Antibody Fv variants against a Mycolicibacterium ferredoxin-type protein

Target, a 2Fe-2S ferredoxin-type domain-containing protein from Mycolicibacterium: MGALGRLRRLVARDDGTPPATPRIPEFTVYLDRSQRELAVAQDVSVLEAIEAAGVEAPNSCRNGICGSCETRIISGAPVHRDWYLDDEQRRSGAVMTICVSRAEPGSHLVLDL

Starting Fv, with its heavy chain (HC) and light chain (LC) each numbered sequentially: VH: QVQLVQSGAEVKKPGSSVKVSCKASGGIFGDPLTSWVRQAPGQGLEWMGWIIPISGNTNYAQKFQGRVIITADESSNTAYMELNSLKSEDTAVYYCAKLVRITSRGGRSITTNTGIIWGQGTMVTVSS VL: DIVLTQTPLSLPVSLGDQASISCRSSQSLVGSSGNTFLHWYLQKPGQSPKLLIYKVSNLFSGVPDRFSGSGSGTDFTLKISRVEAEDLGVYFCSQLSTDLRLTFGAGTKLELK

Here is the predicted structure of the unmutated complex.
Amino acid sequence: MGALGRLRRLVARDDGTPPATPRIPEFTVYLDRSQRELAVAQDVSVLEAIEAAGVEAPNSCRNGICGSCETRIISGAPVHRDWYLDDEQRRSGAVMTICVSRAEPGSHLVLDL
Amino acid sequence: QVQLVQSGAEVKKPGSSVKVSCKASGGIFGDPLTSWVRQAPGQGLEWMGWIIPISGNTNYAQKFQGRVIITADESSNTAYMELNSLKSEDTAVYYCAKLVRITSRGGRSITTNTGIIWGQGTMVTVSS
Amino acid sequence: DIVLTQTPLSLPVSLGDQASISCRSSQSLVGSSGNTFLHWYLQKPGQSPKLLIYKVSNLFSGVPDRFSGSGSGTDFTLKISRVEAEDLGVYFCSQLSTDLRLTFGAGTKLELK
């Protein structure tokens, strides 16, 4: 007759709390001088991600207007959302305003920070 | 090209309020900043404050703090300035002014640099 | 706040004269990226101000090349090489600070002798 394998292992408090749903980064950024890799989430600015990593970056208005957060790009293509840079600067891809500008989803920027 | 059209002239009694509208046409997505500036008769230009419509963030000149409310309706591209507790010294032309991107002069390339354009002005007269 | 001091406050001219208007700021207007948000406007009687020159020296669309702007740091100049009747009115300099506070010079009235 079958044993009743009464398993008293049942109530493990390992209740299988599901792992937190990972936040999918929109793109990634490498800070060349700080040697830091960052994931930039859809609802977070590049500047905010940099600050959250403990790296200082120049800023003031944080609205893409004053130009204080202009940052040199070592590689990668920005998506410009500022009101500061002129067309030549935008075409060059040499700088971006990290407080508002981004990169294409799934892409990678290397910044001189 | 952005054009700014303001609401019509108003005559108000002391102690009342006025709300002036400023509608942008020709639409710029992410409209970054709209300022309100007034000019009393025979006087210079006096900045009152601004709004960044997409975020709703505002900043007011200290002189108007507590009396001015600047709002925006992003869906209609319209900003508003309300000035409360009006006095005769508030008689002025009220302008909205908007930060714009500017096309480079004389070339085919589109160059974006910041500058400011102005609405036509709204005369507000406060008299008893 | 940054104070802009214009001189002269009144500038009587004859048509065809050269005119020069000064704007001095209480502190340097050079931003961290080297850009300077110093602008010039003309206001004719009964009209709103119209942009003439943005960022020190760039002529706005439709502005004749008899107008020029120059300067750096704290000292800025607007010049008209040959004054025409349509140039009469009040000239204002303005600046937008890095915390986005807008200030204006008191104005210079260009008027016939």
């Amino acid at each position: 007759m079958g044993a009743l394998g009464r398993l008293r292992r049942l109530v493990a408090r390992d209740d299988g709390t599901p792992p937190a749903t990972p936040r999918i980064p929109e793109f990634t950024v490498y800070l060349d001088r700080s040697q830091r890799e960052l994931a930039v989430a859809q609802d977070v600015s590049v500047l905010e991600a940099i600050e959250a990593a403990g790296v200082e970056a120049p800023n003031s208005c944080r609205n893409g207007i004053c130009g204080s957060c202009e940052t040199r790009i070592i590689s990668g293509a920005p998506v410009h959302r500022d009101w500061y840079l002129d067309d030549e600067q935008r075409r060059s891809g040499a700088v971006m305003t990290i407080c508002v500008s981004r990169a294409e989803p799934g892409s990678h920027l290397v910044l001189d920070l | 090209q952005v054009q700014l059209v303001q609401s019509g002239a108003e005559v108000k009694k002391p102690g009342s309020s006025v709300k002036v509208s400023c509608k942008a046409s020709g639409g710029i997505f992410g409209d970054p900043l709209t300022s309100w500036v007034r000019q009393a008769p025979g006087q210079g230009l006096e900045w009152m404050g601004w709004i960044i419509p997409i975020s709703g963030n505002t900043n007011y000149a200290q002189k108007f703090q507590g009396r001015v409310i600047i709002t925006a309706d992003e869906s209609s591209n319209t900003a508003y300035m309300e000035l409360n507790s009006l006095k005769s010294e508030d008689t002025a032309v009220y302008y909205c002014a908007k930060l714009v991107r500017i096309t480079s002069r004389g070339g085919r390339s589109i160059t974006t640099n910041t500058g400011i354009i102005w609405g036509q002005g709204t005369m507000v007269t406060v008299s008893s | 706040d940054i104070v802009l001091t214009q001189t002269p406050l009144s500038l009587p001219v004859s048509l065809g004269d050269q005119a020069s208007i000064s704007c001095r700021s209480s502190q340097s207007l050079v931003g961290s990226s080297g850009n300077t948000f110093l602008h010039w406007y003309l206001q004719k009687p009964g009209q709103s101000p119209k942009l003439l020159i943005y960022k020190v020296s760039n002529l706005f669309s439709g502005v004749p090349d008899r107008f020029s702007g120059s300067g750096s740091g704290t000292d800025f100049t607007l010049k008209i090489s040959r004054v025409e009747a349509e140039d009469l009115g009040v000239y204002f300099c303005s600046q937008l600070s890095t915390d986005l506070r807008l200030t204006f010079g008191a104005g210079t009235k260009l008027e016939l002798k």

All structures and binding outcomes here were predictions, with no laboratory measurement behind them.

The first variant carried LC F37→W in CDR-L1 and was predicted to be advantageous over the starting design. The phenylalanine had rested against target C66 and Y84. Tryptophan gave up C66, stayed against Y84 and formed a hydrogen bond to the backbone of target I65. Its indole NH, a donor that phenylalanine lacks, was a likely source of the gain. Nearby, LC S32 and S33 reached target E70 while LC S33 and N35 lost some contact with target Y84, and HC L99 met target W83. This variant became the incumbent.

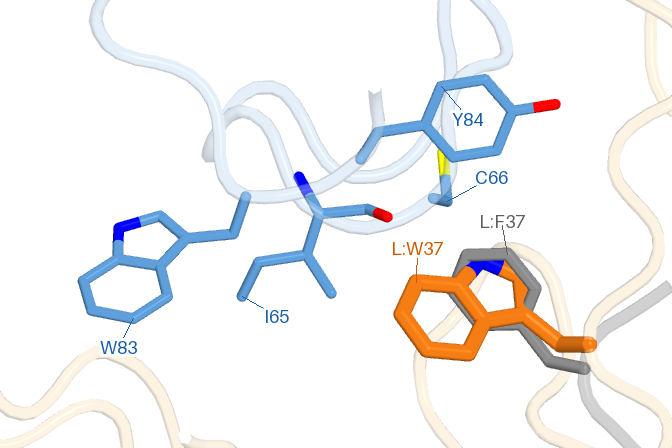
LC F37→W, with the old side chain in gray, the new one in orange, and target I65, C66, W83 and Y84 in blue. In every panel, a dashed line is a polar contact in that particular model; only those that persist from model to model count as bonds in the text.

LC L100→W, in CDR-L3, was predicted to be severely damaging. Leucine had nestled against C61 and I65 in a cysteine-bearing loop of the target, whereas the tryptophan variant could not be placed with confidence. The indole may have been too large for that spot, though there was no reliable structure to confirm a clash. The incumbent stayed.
····················
What the answer must hold is the exact text of every line from the one containing "The first variant" through the end of the data, minus any pictures.

**Your solution**
The first variant carried LC F37→W in CDR-L1 and was predicted to be advantageous over the starting design. The phenylalanine had rested against target C66 and Y84. Tryptophan gave up C66, stayed against Y84 and formed a hydrogen bond to the backbone of target I65. Its indole NH, a donor that phenylalanine lacks, was a likely source of the gain. Nearby, LC S32 and S33 reached target E70 while LC S33 and N35 lost some contact with target Y84, and HC L99 met target W83. This variant became the incumbent.

LC F37→W, with the old side chain in gray, the new one in orange, and target I65, C66, W83 and Y84 in blue. In every panel, a dashed line is a polar contact in that particular model; only those that persist from model to model count as bonds in the text.

LC L100→W, in CDR-L3, was predicted to be severely damaging. Leucine had nestled against C61 and I65 in a cysteine-bearing loop of the target, whereas the tryptophan variant could not be placed with confidence. The indole may have been too large for that spot, though there was no reliable structure to confirm a clash. The incumbent stayed.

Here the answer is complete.